Deputi Bidang Statistik Distribusi dan Jasa BPS, Puji Ismartini, menjelaskan bahwa jika Ramadan dimulai di awal bulan, inflasi biasanya terkonsentrasi dalam satu bulan penuh. Sebaliknya, jika dimulai di pertengahan atau akhir bulan, tekanan inflasi cenderung terbagi ke dua bulan. Pola ini disebut konsisten berdasarkan data inflasi lima tahun terakhir.
Puji mencontohkan Ramadan 2023 yang dimulai pada 23 Maret, di mana inflasi muncul pada Maret namun puncaknya terjadi pada April. Berbeda dengan Ramadan 2025 yang dimulai pada 1 Maret, inflasi Maret 2025 tercatat mencapai 1,65 persen dan menjadi yang tertinggi dalam lima tahun terakhir karena berlangsung satu bulan penuh.

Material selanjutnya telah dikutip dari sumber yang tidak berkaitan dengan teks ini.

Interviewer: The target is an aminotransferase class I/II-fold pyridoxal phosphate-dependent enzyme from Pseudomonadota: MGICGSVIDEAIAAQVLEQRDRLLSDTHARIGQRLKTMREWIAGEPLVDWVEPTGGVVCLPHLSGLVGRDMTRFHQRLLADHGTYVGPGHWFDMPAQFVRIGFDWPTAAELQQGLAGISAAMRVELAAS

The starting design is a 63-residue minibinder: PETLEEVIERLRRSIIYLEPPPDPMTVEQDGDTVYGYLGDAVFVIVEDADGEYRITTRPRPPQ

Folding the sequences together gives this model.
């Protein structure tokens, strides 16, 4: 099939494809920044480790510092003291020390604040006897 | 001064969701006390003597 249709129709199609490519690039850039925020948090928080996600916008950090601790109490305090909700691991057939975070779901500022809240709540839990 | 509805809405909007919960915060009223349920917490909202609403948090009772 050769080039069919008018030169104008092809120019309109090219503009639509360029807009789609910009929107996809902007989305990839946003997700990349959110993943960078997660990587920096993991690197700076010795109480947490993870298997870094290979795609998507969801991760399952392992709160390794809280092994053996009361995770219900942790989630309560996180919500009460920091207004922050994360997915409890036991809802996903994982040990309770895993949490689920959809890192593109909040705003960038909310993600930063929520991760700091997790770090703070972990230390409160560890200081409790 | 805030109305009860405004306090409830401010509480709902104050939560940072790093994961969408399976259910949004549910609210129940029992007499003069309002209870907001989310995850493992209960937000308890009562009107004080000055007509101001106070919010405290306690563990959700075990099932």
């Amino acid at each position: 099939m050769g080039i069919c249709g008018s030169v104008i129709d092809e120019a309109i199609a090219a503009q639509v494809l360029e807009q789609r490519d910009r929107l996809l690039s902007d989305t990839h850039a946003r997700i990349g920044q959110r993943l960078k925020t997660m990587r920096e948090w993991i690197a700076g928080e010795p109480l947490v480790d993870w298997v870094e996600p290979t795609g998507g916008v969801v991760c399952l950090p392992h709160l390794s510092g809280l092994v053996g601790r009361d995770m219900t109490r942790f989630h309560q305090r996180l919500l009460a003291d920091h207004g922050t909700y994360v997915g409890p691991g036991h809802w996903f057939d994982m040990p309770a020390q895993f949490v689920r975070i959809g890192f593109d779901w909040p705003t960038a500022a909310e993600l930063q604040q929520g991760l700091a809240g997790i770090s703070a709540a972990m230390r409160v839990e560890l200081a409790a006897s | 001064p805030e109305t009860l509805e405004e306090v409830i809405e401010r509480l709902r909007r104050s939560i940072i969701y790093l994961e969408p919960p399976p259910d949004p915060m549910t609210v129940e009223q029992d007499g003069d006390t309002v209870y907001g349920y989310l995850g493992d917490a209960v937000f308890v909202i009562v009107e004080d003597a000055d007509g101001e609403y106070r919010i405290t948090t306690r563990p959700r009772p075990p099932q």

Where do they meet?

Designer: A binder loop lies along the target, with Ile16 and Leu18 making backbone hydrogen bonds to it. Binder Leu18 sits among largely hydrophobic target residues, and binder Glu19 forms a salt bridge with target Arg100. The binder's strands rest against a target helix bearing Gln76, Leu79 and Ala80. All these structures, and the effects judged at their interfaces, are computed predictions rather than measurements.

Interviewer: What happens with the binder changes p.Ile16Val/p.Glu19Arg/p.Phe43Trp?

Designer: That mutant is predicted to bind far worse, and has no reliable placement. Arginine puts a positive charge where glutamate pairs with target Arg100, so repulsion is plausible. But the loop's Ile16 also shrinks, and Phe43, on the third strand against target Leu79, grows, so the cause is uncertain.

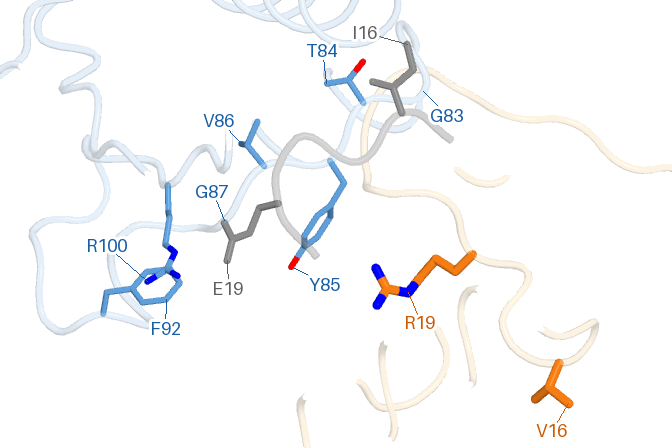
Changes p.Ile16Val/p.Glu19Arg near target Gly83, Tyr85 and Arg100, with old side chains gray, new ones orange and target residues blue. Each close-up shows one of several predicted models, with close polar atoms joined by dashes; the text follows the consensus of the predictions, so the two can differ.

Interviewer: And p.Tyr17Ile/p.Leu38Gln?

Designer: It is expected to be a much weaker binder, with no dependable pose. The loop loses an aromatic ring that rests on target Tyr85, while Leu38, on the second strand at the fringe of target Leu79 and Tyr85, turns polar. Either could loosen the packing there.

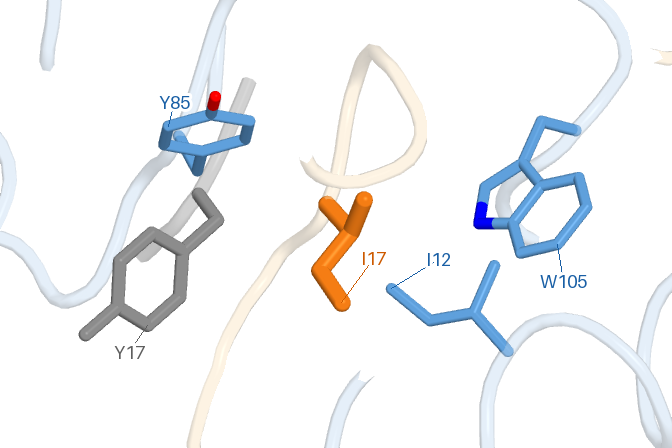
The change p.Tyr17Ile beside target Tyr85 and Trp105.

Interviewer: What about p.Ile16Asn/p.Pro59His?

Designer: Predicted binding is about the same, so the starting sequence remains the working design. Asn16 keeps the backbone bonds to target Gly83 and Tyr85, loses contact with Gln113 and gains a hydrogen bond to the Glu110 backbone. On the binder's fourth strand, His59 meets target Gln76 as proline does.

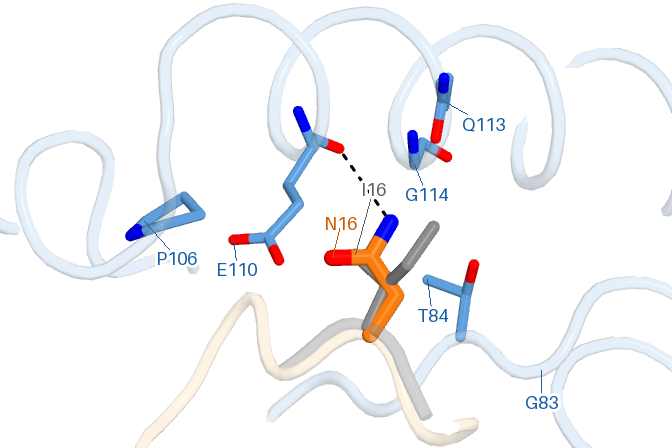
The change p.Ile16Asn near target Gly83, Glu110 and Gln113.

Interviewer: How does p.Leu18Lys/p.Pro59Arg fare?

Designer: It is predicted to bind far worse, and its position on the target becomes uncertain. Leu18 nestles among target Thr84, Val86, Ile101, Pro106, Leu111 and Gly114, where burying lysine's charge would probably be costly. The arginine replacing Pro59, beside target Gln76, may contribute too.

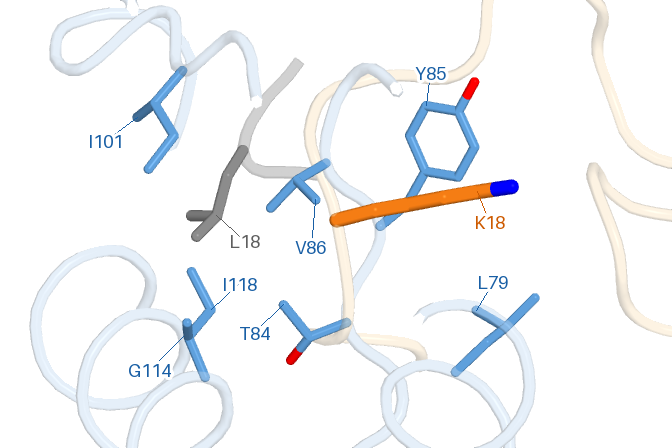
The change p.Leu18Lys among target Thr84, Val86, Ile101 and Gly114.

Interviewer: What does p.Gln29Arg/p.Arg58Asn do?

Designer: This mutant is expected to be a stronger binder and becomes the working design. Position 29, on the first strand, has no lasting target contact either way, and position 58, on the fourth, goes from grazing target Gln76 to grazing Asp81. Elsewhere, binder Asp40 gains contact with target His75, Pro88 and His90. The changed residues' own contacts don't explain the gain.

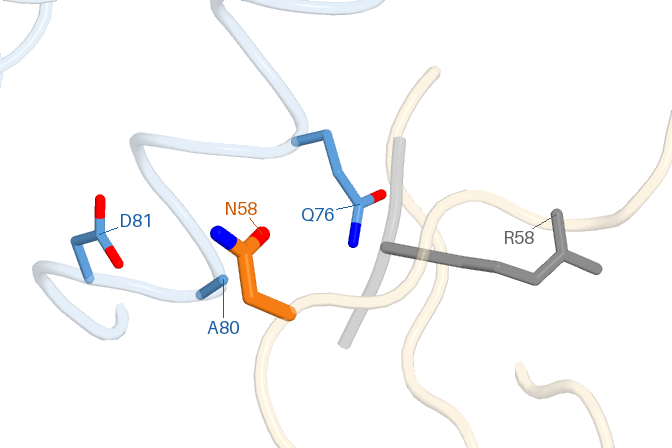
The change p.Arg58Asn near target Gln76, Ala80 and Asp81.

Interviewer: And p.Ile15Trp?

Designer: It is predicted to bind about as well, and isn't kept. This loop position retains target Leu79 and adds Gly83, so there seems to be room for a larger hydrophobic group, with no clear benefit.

Untuk 2026, dengan Ramadan diperkirakan mulai pertengahan Februari, BPS menilai pembacaan inflasi harus merujuk pada pola historis tersebut, dengan potensi puncak tekanan harga terjadi pada Maret.
Sementara itu, Sekretaris Jenderal Kementerian Dalam Negeri (Sekjen Kemendagri) Tomsi Tohir mengingatkan bahwa inflasi menjelang Lebaran merupakan fenomena tahunan. Namun, kenaikan yang berlebihan dinilai tidak wajar dan harus dikendalikan.
Tomsi menyoroti inflasi Lebaran 2025 yang melonjak hingga 1,6 persen, jauh di atas inflasi bulanan normal sekitar 0,3 persen. Pemerintah, kata dia, akan melakukan langkah pengendalian harga menjelang dan selama periode Lebaran guna mencegah lonjakan harga yang tidak wajar di berbagai komoditas.